**WORK ITEM:**
Report back each line of the records that contains the string "earlier".

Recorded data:
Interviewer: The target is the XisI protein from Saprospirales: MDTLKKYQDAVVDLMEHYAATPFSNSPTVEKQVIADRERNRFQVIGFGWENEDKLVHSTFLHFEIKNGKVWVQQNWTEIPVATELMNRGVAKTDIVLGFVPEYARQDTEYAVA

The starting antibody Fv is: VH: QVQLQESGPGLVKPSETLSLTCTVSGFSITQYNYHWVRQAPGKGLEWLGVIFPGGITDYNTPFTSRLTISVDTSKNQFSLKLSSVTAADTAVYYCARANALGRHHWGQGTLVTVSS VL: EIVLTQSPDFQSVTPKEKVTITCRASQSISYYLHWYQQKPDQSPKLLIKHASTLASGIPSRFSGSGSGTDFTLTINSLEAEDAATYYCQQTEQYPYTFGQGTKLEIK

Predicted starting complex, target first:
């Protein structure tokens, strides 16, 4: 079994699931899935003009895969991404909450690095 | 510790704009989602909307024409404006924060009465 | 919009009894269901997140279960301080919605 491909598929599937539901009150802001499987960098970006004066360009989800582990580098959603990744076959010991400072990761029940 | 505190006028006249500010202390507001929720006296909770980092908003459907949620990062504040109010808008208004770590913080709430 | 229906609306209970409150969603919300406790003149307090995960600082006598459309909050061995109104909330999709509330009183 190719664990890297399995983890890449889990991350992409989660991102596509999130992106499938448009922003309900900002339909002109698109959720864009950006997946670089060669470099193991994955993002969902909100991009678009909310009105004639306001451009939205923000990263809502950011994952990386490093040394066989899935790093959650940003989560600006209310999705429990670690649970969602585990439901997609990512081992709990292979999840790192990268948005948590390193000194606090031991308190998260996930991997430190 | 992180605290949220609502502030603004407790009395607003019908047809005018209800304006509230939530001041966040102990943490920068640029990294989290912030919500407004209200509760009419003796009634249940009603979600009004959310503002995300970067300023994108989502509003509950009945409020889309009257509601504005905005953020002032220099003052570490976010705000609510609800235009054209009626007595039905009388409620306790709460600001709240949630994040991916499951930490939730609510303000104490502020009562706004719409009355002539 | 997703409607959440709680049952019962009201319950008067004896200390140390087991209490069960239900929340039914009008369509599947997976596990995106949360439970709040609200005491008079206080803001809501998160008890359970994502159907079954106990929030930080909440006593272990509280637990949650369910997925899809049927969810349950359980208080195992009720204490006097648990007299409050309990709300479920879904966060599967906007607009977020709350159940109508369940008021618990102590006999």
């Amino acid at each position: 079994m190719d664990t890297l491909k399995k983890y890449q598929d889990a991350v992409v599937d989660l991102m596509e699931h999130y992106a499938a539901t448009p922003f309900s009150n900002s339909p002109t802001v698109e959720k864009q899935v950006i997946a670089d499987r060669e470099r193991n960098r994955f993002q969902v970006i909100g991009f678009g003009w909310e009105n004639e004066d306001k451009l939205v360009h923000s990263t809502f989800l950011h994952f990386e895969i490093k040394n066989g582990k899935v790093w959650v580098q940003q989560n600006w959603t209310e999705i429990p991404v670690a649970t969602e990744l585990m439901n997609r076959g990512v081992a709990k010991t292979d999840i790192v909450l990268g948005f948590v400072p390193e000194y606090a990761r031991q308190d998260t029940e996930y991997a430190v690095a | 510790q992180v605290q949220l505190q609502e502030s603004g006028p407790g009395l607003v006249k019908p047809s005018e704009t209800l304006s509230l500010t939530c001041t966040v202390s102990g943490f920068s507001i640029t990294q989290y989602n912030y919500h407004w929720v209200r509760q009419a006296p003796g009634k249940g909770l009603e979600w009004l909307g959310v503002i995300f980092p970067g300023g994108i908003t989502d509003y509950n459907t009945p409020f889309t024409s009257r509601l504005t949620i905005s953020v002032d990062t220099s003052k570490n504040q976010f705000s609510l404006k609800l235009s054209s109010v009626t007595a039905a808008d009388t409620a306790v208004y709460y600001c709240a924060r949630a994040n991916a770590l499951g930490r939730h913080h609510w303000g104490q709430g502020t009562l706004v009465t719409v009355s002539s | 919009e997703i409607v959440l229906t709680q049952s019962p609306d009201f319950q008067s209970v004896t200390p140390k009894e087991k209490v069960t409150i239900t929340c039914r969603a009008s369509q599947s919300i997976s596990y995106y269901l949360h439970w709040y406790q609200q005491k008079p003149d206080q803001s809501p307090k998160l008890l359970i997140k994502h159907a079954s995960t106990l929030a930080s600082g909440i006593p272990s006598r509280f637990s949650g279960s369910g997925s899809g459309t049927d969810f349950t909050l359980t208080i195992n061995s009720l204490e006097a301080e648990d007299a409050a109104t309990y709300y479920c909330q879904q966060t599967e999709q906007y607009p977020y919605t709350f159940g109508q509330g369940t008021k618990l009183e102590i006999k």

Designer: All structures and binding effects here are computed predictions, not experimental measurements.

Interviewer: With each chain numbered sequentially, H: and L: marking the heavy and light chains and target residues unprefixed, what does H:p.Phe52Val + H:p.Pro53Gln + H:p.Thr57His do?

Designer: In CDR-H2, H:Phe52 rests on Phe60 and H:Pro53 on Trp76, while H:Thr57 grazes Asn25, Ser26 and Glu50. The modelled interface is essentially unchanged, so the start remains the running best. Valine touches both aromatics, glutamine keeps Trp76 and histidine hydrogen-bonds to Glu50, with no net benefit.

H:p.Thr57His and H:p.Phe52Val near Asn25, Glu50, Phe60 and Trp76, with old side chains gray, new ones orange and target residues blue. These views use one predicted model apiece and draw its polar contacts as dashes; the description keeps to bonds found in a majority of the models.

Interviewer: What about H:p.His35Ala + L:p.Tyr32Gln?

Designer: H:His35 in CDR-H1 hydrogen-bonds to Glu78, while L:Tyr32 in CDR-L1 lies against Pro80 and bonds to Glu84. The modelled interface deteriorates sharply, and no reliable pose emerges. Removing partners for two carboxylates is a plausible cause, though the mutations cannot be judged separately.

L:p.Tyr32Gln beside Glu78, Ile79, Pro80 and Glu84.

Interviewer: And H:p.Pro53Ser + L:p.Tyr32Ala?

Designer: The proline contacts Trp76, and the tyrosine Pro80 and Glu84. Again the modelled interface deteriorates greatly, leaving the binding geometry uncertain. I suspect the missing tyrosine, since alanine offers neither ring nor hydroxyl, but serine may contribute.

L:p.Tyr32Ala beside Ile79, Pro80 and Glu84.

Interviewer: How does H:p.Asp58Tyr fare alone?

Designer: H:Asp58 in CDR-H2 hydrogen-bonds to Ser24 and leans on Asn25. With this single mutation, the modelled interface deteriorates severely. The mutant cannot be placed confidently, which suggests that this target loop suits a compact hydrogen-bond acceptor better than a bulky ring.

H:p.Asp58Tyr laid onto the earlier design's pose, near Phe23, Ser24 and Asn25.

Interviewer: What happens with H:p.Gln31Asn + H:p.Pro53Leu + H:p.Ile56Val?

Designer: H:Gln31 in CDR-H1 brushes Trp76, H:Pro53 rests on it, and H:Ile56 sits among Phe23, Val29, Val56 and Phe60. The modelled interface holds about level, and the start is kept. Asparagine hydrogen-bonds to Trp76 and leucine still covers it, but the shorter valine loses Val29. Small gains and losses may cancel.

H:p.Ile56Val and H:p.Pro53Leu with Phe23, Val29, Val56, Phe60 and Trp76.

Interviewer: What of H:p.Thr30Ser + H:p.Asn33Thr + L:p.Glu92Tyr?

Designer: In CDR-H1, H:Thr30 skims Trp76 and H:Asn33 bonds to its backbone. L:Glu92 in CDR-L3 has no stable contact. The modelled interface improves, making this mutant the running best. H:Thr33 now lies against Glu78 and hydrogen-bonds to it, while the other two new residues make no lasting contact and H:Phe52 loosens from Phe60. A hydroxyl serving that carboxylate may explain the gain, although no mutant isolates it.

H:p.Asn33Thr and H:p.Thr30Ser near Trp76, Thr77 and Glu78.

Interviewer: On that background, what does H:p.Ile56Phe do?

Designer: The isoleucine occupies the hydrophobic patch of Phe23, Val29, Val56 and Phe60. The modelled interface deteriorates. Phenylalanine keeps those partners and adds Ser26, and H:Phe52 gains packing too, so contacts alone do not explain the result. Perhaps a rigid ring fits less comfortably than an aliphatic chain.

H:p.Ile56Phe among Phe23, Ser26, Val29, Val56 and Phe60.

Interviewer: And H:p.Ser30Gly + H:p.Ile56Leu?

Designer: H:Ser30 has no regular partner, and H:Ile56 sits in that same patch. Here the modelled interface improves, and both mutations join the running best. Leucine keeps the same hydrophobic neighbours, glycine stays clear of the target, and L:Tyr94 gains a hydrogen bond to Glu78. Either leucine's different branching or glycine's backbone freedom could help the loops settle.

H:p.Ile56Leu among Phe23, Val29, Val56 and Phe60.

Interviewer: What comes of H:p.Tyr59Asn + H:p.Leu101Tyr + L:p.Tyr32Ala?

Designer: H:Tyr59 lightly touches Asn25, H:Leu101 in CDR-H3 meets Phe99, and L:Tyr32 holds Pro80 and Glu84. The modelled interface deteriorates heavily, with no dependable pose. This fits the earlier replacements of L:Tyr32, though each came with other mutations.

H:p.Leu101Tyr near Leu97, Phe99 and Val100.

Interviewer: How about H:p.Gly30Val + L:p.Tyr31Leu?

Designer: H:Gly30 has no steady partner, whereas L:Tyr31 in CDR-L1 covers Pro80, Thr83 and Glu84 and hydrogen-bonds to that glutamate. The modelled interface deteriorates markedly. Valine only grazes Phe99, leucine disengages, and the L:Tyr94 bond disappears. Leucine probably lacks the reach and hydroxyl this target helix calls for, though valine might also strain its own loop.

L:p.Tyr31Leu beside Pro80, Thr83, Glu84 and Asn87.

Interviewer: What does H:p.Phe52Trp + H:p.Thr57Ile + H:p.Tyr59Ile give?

**ANSWER SPACE:**
H:p.Asp58Tyr laid onto the earlier design's pose, near Phe23, Ser24 and Asn25.
Designer: H:Tyr59 lightly touches Asn25, H:Leu101 in CDR-H3 meets Phe99, and L:Tyr32 holds Pro80 and Glu84. The modelled interface deteriorates heavily, with no dependable pose. This fits the earlier replacements of L:Tyr32, though each came with other mutations.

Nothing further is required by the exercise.